We have, in fact, spent a sizable amount of money building transit ramps and bus lanes over the last few years. And while these infrastructure improvements have made Metro and ST Express service better and faster, they are not a panacea.
You're basically trying to argue that buses moonlighting as trains are better than trains. It's a pretty silly argument.
Let's suppose we did decide to scrap Link expansion and build a grand "bus rapid transit" system instead. In order for the buses to avoid the congestion on our highways, they would need their own right of way. In other words, their own roadway physically separated from other traffic. Since there wouldn't be popular support for restricting HOV lanes only to buses, or converting general purpose lanes to buses, we would have to build new lanes somewhere.
But where? I-5, SR 520, and I-405 are already as wide as they can be in many places. Even if we could widen them, it would take years.
Adding "busways" to arterials would likewise be difficult and time consuming. It can't be done as quickly and cheaply as you think.

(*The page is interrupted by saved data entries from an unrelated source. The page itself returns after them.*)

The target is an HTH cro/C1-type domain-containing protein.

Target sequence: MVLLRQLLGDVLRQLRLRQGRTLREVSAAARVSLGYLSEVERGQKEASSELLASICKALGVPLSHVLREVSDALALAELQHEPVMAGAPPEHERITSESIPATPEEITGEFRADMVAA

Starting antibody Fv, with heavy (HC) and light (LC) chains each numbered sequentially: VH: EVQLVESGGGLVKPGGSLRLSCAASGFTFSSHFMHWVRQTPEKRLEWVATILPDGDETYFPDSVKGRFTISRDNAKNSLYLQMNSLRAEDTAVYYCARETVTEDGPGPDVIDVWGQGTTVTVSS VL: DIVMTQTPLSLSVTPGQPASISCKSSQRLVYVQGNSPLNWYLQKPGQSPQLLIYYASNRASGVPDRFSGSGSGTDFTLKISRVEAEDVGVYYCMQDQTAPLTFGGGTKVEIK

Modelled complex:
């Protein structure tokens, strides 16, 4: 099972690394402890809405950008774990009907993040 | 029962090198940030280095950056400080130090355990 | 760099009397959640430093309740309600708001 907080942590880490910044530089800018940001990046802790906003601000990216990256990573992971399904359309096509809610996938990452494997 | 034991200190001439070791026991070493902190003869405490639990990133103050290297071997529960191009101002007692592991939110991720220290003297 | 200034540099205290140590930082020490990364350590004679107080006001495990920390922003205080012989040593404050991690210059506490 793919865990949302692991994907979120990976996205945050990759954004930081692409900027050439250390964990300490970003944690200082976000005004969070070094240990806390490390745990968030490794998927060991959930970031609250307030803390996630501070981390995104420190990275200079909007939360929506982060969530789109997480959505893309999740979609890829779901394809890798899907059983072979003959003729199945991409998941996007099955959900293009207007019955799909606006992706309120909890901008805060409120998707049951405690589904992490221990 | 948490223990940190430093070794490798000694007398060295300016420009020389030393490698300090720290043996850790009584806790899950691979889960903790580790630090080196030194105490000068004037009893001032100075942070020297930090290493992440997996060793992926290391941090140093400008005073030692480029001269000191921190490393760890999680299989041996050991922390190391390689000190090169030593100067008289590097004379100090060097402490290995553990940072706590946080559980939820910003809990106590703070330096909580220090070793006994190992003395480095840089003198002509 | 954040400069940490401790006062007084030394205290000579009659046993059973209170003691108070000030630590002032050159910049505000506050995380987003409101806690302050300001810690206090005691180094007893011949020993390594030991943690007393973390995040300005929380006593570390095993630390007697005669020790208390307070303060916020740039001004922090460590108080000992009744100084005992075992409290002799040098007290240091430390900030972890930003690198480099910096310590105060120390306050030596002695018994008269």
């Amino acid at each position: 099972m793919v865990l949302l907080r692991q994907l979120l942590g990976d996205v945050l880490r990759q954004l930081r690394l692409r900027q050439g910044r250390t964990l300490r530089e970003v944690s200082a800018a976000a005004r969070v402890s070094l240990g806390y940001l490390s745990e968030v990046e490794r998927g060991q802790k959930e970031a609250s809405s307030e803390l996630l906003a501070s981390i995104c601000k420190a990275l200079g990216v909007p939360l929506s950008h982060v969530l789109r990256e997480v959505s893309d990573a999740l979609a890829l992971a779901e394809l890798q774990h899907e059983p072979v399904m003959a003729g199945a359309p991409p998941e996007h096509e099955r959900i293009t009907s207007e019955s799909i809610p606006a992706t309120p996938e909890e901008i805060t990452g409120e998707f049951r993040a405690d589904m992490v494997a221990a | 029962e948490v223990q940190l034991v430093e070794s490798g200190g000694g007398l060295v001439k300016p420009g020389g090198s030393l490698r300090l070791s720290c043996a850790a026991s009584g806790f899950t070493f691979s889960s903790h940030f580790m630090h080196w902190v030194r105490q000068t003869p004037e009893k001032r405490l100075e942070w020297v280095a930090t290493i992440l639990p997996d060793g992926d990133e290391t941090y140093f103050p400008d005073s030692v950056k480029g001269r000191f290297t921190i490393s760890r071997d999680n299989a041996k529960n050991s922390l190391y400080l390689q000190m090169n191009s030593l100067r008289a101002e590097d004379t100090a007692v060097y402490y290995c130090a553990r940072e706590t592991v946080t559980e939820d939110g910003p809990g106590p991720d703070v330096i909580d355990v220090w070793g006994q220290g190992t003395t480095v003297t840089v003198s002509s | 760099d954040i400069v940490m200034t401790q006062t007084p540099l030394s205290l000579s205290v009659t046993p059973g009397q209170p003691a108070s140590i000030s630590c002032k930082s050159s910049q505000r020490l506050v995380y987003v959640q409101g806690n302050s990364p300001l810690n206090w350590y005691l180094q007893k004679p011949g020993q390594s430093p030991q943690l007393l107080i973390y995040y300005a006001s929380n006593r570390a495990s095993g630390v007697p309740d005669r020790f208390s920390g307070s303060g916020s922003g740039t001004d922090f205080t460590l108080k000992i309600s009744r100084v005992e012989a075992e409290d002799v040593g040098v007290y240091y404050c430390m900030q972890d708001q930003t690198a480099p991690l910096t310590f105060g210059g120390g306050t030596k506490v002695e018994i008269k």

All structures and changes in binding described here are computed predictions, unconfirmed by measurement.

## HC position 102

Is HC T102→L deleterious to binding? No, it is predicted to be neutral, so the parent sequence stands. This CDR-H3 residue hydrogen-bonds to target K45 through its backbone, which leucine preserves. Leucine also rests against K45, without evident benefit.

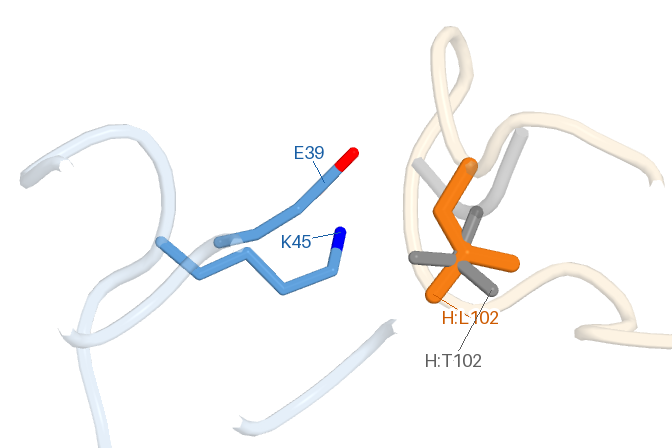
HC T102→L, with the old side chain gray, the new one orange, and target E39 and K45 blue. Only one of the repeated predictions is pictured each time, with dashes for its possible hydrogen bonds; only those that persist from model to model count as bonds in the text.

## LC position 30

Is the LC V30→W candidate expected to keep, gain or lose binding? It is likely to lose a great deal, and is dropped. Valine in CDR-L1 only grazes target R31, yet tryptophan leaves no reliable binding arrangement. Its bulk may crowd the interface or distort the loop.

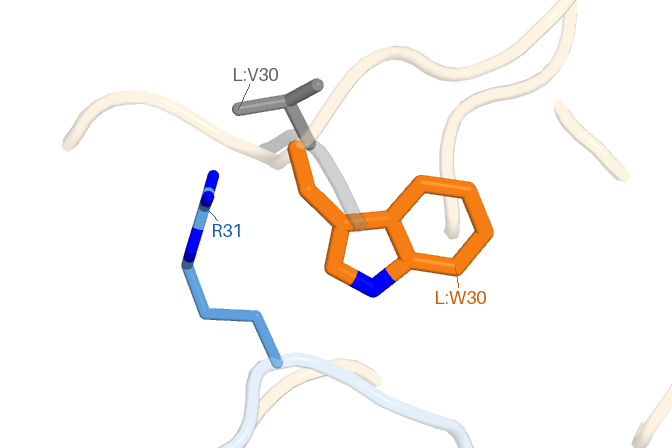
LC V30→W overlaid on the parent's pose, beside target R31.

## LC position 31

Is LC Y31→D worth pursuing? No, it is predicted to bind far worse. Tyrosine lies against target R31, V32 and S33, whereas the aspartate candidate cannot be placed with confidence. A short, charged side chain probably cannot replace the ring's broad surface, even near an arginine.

Then we'd have to build stations.
And, to make the buses cleaner and quieter, and more like Link trains, we'd need to electrify them. That would mean installing overhead wires, and buying a fleet of new rubber tire vehicles that look something like trains but are fake.
At this point, we've got a high price tag, because none of these capital overlays would be cheap. It doesn't make sense to build "BRT" when we can invest in rail instead. Trains have lower operating costs than buses, and developers can bank on being able to put up buildings near train tracks, knowing that train line isn't going anywhere. A train line cannot be converted by a Tim Eyman initiative to be open to solo drivers.
And, as previously stated, trains can get people out of their cars while buses can't. That point can't be repeated enough.
Andrew
For many years I believed exactly what you believed, until I moved to Seattle in 1982 and started studying the problem. My revisionist thinking began when I started riding on Seattle's quite good, award-winning buses, and then found that Seattle region has a higher daily market share of commuters on transit than any light rail dependent city in America. Heavy rail (metro subway) served regions like San Francisco Bay Area do better, but not the light rail-served regions like Sacramento, Portland, Denver, Dallas, et al. Despite building a light rail subway from International District to Northgate, we are not getting a heavy rail metro system under ST2. Even running at full capacity, the Link light rail and Sounder commuter rail spines won't solve the congestion problem you say needs to be addressed.
There's not enough money available to make a light-train-fed-by-buses system work in Seattle better than buses on steroids, including tweaking arterials and traffic lights to give buses more priority along the lines of Metro's forthcoming RapidRide. Future buses will likely be fuel-cell-powered, zero emission.
The failure of a light-rail centric approach is demonstrated by the Puget Sound Regional Council computer modeling (psrc.org) of the planned 2040 regional transportation system in which Sound Transit gets even more money than the agency is now authorized to spend. This 2040 Transportation Plan was overwhelmingly voted approval by elected officials last May 20. PSRC was unable to double the transit market share with a rail-centric future transit network. Mayor McGinn noted the lousy gain in transit market share in voting "No" on the plan. Transit market share for all trip types is forecast to grows from 3% to just 5% between now and 2040.
PSRC's plan shows us that congestion-variable road use fees reduce congestion on the expressways from today's levels, but rail transit ridership in 2040 is forecast to fall below Sound Transit's rosy forecasts for 2030 that were used to sell us the doubling of Sound Transit's taxes.
Sound Transit and PSRC analysts are now working to resolve the alternative views of the future that have emerged in ST2 vs T2040. This is a developing news story that I hope NPI digs into and follows.